● **What the exercise asks**
Find every line in the data that contains the word "suggests". Return each of those lines.

(Stored data)
++++++

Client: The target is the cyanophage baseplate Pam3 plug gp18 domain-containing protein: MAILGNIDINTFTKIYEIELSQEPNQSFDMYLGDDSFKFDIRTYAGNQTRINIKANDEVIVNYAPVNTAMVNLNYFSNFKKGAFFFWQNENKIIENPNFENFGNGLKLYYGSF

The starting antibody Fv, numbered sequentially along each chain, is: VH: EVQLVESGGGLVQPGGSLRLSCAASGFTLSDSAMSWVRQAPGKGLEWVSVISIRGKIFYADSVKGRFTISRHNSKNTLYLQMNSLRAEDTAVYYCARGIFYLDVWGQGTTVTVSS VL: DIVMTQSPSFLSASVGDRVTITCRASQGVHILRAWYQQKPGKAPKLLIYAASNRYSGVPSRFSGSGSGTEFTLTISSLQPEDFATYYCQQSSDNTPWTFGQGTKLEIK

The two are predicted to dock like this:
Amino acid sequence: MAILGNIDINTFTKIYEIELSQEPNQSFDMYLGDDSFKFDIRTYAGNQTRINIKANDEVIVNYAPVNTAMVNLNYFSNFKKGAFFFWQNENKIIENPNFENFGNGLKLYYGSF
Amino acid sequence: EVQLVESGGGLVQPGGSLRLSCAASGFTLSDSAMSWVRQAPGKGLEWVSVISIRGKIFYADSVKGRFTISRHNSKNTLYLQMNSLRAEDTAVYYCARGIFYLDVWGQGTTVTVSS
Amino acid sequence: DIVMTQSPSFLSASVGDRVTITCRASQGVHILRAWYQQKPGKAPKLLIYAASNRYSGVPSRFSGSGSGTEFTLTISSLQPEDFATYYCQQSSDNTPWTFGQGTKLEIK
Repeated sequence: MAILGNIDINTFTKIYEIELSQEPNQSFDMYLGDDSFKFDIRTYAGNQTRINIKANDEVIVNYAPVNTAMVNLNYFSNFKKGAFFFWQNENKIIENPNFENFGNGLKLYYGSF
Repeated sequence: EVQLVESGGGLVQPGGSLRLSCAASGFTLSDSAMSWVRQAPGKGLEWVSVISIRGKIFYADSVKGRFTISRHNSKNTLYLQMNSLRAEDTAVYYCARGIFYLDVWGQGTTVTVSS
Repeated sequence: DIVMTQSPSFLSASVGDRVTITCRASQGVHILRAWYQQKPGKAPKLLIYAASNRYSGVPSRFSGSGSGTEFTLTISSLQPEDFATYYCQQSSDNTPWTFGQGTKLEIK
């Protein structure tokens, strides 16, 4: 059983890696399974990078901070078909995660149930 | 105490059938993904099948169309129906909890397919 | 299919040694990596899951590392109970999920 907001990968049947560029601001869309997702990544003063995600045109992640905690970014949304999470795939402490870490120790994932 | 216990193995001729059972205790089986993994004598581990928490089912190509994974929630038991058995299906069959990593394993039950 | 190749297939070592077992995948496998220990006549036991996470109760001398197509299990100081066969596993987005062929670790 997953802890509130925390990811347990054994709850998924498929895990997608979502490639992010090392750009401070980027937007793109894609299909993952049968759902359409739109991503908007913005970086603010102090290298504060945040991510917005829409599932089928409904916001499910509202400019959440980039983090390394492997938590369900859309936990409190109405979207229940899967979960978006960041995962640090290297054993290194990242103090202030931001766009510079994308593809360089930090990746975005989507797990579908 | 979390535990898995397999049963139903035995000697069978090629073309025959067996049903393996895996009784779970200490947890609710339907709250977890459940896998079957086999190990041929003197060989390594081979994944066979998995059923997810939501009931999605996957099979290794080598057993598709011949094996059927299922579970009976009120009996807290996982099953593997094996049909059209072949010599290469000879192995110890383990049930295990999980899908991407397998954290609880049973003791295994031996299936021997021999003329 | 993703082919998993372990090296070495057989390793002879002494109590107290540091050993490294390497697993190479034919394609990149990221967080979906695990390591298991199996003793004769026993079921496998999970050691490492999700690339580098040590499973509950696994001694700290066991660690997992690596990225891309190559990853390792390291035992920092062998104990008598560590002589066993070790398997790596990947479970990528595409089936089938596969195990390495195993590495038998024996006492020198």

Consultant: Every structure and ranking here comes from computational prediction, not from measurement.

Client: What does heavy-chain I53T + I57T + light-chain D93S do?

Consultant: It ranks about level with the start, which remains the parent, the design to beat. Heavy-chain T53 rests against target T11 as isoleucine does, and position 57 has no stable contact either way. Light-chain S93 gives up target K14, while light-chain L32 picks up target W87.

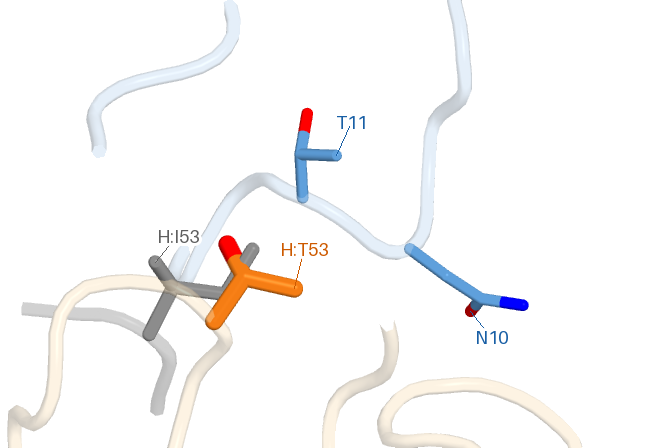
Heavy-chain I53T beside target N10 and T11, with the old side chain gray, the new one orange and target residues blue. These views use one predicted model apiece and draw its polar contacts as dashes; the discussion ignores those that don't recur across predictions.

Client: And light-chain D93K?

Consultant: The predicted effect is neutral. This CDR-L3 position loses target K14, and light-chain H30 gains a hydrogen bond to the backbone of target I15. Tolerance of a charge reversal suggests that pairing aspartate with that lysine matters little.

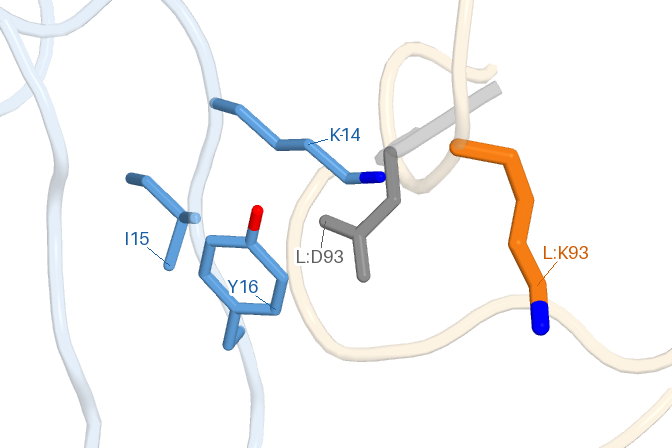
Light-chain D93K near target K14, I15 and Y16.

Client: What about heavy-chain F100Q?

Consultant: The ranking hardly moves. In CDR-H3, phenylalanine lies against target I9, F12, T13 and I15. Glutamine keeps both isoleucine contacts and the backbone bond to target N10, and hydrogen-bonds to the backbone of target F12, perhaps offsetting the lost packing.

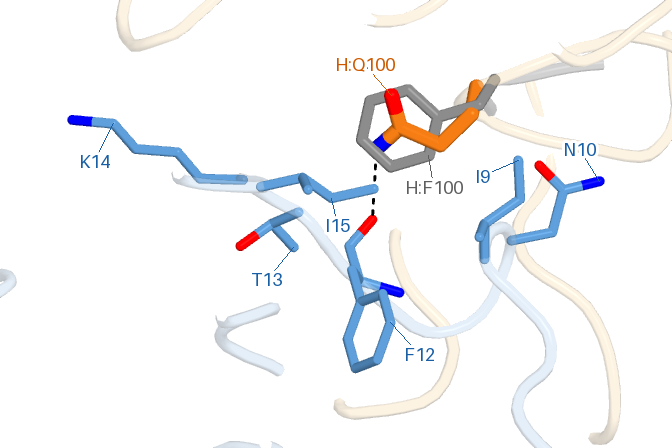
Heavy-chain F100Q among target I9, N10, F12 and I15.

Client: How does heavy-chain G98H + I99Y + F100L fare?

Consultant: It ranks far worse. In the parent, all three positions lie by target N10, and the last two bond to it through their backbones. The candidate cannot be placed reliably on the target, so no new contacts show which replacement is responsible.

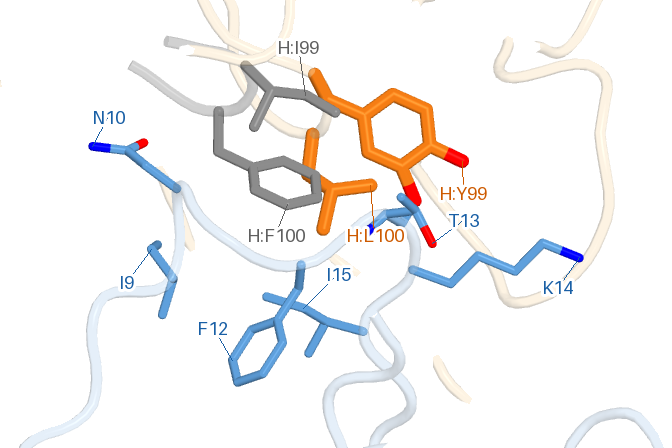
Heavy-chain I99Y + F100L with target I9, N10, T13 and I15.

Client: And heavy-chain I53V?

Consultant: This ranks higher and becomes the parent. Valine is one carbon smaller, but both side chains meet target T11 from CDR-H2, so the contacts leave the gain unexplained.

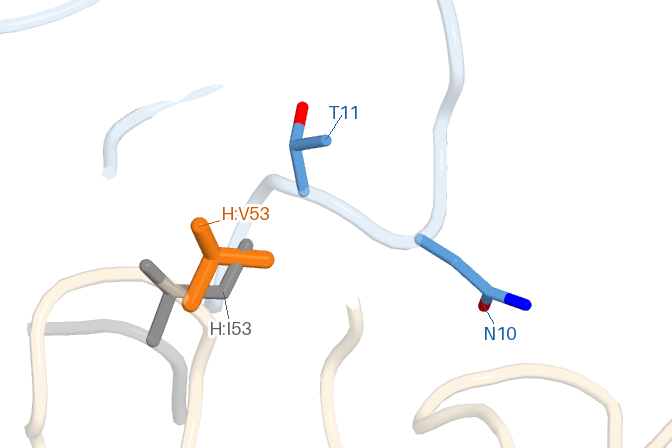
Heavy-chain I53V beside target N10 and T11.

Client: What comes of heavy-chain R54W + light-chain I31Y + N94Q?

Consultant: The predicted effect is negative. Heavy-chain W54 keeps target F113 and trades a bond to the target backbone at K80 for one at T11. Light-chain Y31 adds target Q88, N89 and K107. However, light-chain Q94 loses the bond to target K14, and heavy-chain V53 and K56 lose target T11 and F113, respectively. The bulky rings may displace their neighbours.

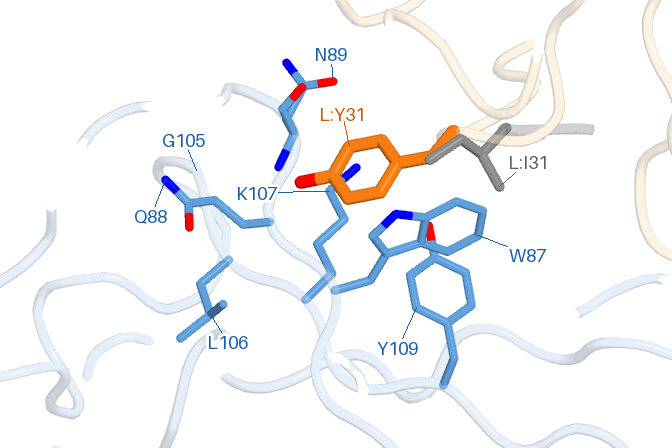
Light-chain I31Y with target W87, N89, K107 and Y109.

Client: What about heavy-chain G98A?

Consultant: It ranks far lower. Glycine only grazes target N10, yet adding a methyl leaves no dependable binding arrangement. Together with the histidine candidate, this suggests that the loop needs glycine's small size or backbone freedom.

++++++

● **Solution to the exercise**
Consultant: The predicted effect is neutral. This CDR-L3 position loses target K14, and light-chain H30 gains a hydrogen bond to the backbone of target I15. Tolerance of a charge reversal suggests that pairing aspartate with that lysine matters little.
Consultant: It ranks far lower. Glycine only grazes target N10, yet adding a methyl leaves no dependable binding arrangement. Together with the histidine candidate, this suggests that the loop needs glycine's small size or backbone freedom.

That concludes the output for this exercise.